We occasionally would go to another surfing spot and again the situation was hopeless. Hundreds of surfers at every spot. What were we thinking? We would go back to Wakimisaki and surf some waves with the 5 to 8 Yakuza, get yelled at but at least have some waves. Far more waves than at any other place in Japan.

Every once and awhile another surfer or a couple of surfers would arrive and they would be told by the Yakuza to leave and they would. I asked Natalia what the Yakuza had told them. She said that it was interesting. The Yakuza would just tell them, ‘Excuse me, but you can not surf here. You must leave.’ The other surfers would look at them, occasionally one might say, ‘Please!’ and the Yakuza would say, ‘You should leave.’

The next summer was the same. The Yakuza would tell us to leave. We acted like we did not understand and kept out of their way and caught a few waves.

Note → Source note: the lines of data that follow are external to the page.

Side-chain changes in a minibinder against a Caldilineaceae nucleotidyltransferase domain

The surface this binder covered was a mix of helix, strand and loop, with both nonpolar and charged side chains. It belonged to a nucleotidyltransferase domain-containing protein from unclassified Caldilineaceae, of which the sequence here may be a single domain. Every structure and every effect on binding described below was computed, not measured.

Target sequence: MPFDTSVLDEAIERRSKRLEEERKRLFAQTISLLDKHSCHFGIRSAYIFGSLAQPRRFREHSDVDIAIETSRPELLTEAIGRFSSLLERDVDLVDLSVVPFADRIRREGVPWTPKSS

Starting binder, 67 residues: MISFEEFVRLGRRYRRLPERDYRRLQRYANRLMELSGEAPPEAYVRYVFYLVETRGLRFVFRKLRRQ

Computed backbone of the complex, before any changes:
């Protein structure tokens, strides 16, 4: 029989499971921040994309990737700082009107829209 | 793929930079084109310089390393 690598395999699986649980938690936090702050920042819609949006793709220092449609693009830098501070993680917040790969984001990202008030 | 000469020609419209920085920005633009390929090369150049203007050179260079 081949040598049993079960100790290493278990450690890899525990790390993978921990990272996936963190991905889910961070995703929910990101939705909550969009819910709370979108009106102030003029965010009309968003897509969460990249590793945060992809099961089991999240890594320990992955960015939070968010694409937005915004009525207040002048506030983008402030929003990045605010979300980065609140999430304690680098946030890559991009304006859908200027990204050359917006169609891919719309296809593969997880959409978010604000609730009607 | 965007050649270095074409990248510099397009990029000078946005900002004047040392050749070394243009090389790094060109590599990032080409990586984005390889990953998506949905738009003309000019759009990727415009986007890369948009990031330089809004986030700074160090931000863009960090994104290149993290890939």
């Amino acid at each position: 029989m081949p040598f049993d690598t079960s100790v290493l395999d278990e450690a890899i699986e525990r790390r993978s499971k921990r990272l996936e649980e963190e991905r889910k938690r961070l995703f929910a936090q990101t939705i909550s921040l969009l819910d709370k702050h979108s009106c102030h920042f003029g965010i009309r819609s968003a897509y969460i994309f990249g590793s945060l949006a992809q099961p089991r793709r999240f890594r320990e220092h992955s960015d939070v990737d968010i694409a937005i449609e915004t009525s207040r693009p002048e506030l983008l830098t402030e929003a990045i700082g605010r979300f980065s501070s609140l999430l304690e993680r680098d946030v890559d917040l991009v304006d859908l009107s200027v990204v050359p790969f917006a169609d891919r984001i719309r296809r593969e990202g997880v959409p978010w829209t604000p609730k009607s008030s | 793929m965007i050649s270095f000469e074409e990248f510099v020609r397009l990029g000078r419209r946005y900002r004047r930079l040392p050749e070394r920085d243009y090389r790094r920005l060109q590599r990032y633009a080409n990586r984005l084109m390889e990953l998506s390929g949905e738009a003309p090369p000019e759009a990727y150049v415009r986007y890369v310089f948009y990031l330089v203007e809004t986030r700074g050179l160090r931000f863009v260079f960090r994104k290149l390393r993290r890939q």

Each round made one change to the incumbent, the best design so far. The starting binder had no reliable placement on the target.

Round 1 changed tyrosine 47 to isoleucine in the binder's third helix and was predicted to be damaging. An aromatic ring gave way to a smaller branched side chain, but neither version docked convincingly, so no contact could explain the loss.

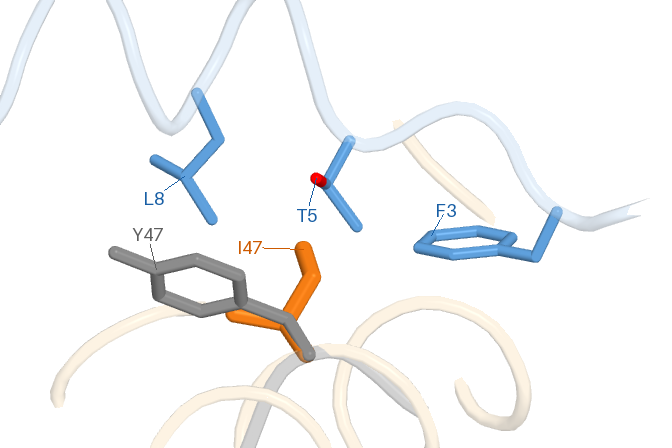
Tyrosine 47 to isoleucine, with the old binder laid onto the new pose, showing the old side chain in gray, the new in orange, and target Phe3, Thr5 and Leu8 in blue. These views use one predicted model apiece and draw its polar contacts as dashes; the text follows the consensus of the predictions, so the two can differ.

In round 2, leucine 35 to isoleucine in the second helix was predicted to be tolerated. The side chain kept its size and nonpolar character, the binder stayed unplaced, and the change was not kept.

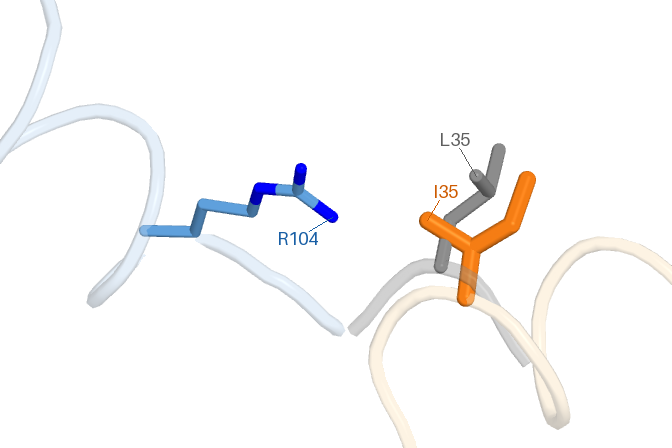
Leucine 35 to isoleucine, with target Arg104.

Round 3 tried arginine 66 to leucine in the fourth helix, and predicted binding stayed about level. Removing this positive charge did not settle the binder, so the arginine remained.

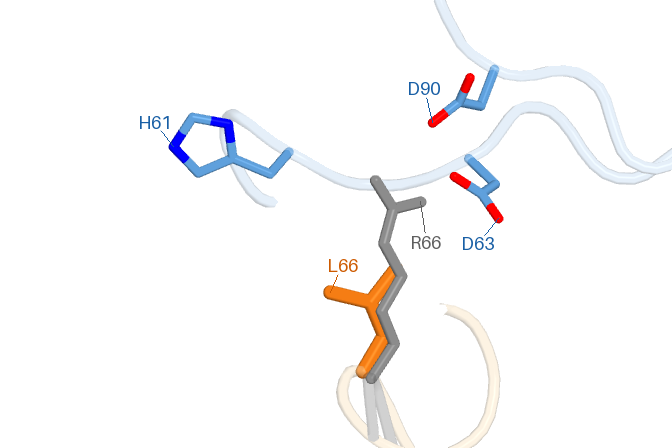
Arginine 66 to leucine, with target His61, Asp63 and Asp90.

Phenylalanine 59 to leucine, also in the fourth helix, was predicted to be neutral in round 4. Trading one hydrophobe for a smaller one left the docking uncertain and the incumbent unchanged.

Then something happened that I would not have believed. It was summer and the schools were out. It was a stormy day and the waves were more suitable to body surf or surfing with a boogie board as the wind was on shore. The waves were about 4 to 6 feet. Natalia and I had fins and were sharing; taking turns with a boogie board. College students were there at Wakimisaki and they were wading and swimming. Suddenly a person from the beach was calling out to us, ‘Excuse me! Excuse me! Can you help my friend?’ Natalia and I looked over in the direction of which he was pointing and about 100 feet from us was a Japanese young guy. His head was bobbing just at waters level. We took off to him. He was just conscious. We got him on the boogie board and put the arm leash on his wrist. We let him recover a little and then Natalia told him that we were going to take him in through the breakers to the beach. He nodded that he understood. We got him in and his friends came to us and helped him up on the beach. He could not but barely stand. We guessed that he had been caught in the current running along the beach and got swept off of his feet. It happens all the time to unsuspecting people who are not familiar with the ocean.

Anyway, Natalia and I go sit on the beach and watch the guy recover.

But here is the thing that surprised me. Suddenly out of no where a couple of the Yakuza guys who had obviously seen this come over to us. They say, according to Natalia, that what we have done is something very honorable.

From that day forward, Robert and Natalia were surfing buddies with the Yakuza. They greeted us each time they saw us as we greeted them. We surfed with them. They just included us as part of them. In the mean time, other surfers would occasionally show up at Wakimisaki only to be told by the Yakuza, ‘You can not surf here. You should leave.’